The interleaving of the four interviews and the use of musical and visual effects to stress thematic unity is not a cheap device to appeal to the MTV generation, as has been claimed. On the contrary, it is essential to the communication of the film's thesis. These four ways of relating to nature (which might be called animistic, antagonistic, descriptive, and imitative) are often portrayed as stages in the progress of mankind, ordered in various ways according to one's ideology. Morris presents them as eternal and complementary aspects of humanity's relationship with (and place in) the physical universe. The lives of these four men illustrate that even in the present day, each philosophical approach has both shortcomings and a unique and irreplaceable utility.
The interplay between a philosophical battle for supremacy and a utilitarian doctrine of complementarity is a familiar pattern. For years, scientists have struggled with the idea that biology is "really" chemistry and chemistry is "really" physics, an idea that succeeds and fails in fascinating ways. Morris generalizes this concept beautifully to the larger question of the relationship between humanity and the physical world.
Four Men, Alive
This film reminded me of two different writers whose ideas I find compelling: Joseph Campbell and Mihaly Csikszentmihalyi. Campbell is well-known for his saying "Find your bliss," while Csikszentmihalyi's research examines the phenomenon of "flow." Both concepts highlight the importance of finding challenging things you enjoy doing, and keeping at them until you've attained some level of proficiency. Campbell and Csikszentmihalyi argue that once you achieve this, you'll have found meaning in life through doing something that is not work, but play. To have challenging, absorbing activities in which we can lose ourselves is perhaps one of the greatest pleasures of being alive, and it is this idea which Errol Morris illustrates in Fast, Cheap & Out of Control.

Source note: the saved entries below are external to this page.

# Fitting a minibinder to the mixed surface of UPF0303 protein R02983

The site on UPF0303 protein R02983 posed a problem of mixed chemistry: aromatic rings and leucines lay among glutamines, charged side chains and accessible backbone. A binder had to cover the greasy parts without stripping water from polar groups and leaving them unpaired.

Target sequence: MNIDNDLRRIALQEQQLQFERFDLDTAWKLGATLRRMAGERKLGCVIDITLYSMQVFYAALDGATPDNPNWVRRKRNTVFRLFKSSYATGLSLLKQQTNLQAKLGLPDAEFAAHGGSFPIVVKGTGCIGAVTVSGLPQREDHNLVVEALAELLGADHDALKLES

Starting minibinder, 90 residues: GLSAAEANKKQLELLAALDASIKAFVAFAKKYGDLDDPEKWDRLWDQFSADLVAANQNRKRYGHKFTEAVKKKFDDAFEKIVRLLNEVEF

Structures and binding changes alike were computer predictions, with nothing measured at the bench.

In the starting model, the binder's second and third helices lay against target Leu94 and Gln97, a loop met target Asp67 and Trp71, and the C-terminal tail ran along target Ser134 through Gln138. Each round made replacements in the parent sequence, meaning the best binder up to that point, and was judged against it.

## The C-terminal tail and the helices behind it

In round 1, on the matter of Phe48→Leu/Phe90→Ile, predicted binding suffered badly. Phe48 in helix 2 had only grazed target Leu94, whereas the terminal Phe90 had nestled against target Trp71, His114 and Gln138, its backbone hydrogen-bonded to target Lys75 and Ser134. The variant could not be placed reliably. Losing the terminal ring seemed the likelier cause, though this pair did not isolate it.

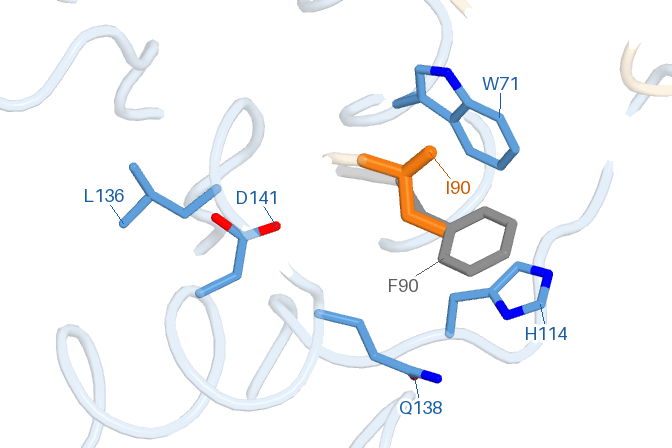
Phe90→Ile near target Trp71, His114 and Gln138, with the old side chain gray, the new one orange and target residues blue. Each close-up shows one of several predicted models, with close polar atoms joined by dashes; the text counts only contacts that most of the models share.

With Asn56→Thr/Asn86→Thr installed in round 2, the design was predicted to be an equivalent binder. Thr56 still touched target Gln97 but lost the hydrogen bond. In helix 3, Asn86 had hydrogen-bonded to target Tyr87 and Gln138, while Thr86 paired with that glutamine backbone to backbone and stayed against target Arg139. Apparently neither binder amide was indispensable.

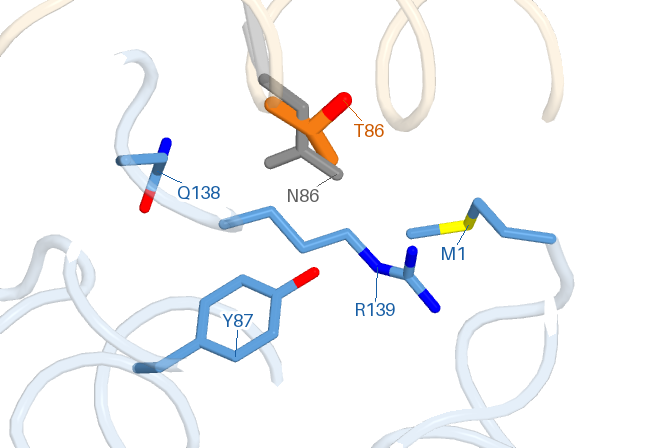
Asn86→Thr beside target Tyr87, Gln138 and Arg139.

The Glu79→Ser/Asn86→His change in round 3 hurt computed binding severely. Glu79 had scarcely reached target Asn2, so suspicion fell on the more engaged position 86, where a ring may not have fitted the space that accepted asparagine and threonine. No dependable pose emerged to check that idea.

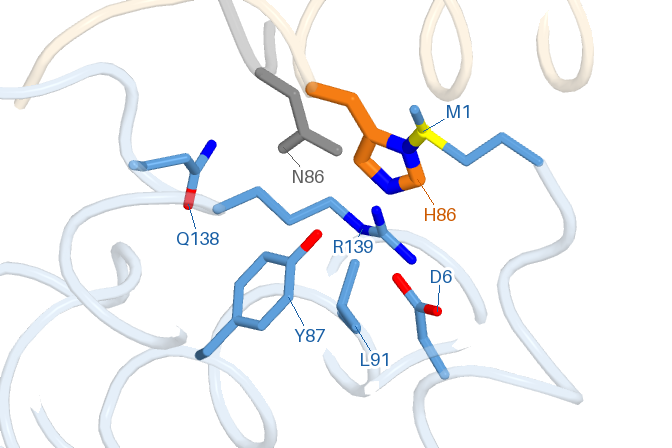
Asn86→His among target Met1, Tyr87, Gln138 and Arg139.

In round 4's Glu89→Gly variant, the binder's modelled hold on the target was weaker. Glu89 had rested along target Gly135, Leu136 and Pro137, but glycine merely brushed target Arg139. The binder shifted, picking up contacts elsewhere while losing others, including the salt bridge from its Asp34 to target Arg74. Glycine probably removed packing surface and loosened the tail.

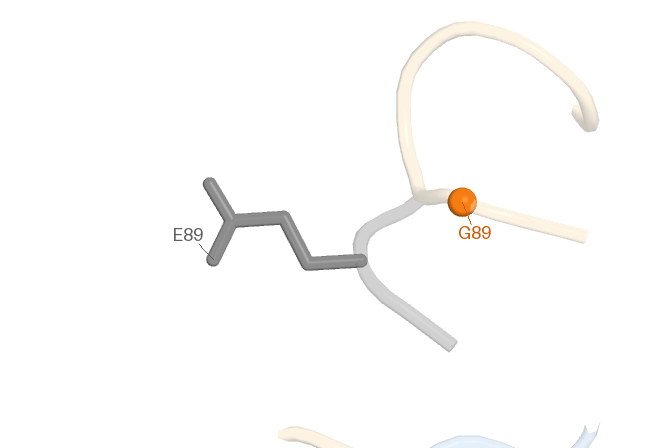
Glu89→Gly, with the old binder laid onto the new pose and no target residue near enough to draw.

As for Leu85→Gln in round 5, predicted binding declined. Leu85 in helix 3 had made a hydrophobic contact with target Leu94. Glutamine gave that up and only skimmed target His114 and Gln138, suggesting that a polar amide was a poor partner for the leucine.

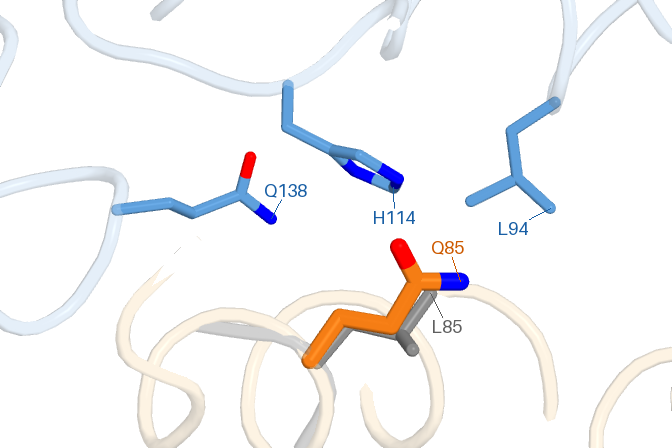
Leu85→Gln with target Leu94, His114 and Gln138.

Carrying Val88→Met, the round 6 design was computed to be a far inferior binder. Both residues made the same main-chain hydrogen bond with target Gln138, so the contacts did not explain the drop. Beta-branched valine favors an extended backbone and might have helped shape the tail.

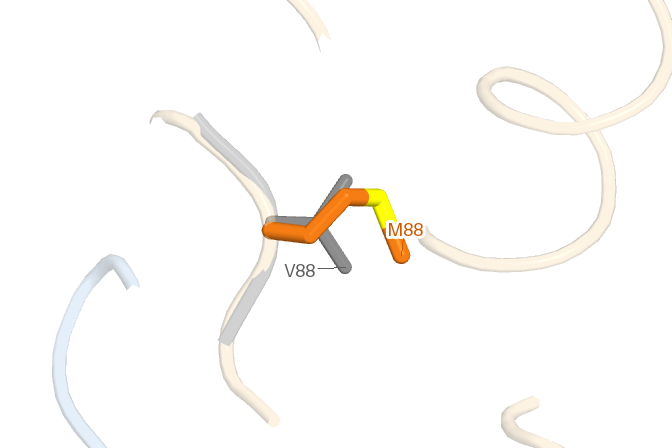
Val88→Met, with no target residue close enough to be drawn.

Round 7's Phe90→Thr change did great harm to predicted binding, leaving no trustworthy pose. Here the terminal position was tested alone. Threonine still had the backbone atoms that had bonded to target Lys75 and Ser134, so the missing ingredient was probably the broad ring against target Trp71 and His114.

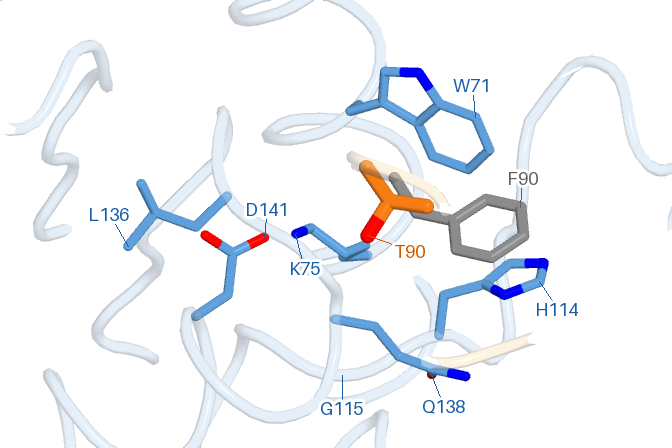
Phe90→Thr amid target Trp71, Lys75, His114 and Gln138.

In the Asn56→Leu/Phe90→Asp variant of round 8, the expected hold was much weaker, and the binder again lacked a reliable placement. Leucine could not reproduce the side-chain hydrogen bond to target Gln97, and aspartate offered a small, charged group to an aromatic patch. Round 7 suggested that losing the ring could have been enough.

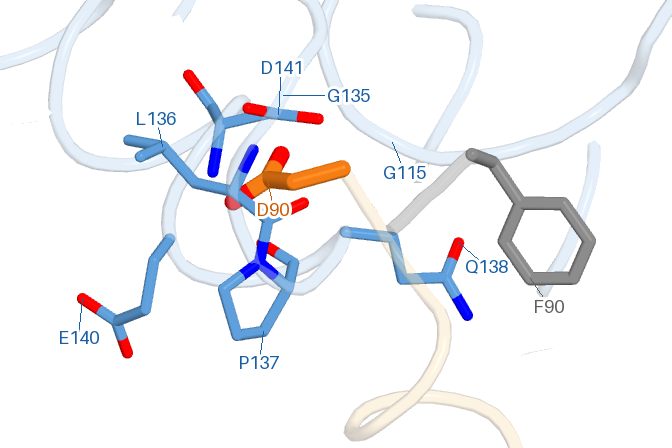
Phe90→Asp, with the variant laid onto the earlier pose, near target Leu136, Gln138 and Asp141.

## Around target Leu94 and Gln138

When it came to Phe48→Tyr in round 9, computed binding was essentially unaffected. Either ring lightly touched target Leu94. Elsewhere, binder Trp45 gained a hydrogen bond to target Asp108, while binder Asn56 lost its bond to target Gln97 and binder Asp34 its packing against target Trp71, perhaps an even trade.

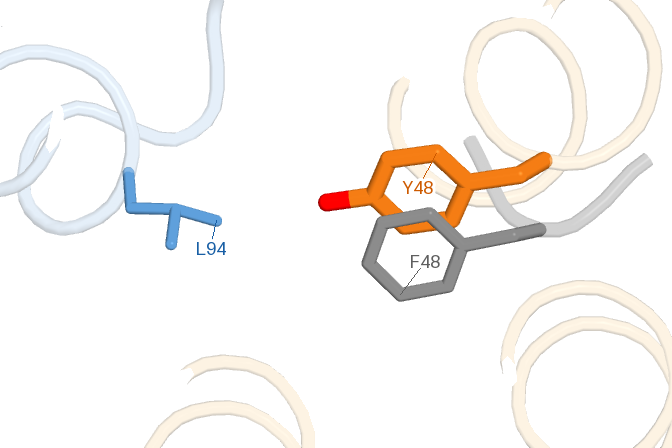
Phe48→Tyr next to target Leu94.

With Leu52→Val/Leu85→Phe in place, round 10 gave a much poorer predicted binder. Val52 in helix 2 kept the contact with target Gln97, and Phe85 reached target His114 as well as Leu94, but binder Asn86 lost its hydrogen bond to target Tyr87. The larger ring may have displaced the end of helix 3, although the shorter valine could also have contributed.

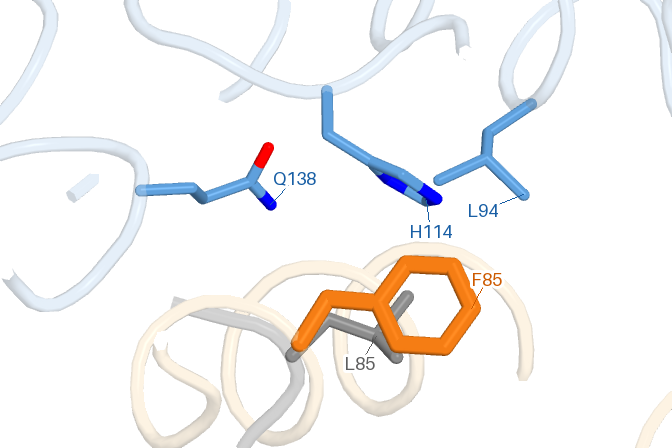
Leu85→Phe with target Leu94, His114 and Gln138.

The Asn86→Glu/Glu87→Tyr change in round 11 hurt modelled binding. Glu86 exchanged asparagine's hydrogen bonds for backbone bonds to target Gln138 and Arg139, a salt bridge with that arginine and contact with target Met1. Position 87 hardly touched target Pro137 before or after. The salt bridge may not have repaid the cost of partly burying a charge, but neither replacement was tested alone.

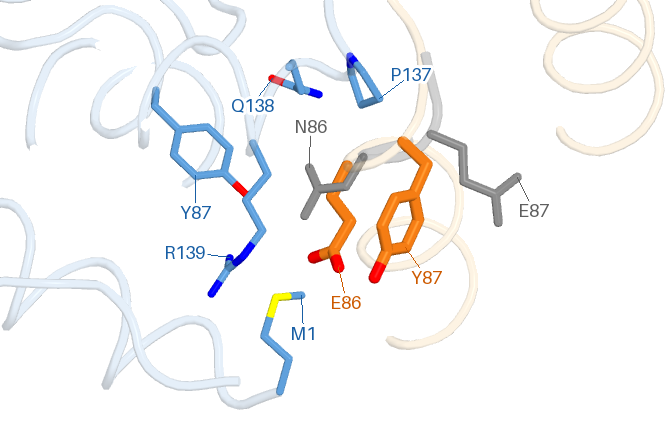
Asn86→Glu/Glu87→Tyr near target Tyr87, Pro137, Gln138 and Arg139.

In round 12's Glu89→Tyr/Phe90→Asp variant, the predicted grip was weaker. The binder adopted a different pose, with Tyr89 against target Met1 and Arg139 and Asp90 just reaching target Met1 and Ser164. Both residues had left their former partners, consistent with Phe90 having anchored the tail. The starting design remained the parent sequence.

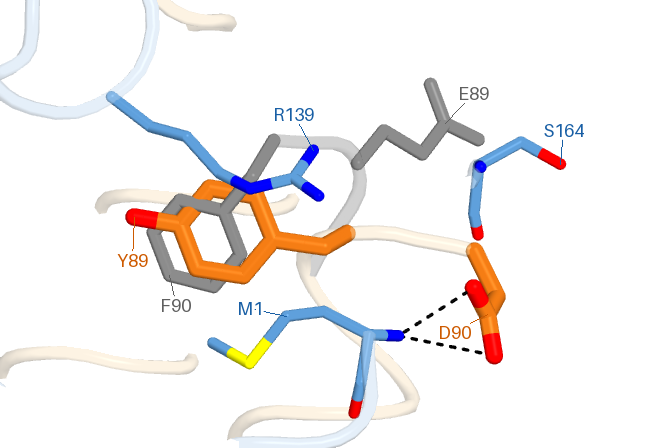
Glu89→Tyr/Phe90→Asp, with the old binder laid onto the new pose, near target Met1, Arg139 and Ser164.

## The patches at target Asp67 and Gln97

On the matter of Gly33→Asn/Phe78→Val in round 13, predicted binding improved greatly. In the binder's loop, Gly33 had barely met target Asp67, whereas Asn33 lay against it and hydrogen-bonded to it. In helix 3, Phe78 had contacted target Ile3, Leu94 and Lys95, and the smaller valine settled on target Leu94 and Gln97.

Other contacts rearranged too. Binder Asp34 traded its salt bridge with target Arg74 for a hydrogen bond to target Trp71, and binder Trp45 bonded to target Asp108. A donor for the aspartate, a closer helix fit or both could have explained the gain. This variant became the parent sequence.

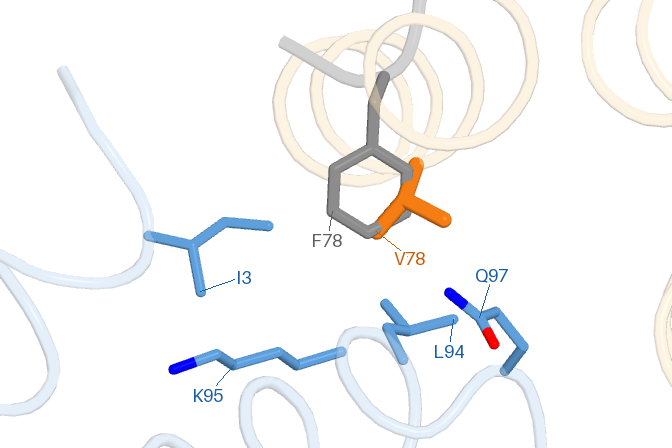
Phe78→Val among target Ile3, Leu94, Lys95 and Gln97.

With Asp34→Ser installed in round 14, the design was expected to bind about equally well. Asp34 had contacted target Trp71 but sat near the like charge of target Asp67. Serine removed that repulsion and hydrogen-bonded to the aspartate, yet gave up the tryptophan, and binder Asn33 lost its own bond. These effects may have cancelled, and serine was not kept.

What the four men in the film do--create topiaries, build robots, tame wild animals, and study mole-rats--is not the point of the documentary. The point is that each of them has found something in this world which completely engages him. The more he gets involved with his calling, the more he learns about it, and the greater the drive becomes to delve deeper and deeper into his chosen passion. Watching this documentary, I found myself thinking "how lucky these men are...!" Really, though, their circumstances have almost nothing to do with luck. It was by working hard that they developed their interests into full-blown passions. In the end, Errol Morris proves that it doesn't matter what you're interested in, or how weird or boring it may seem to others. If you find something to do in this world that lights a spark within you, and you work to turn that spark into a four-alarm blaze, then you've made the shift from merely living to being alive.
Not Good.
'Fast, Cheap, and Out of Control' was a film I lost interest in very quickly. I turned it off after about 30 minutes.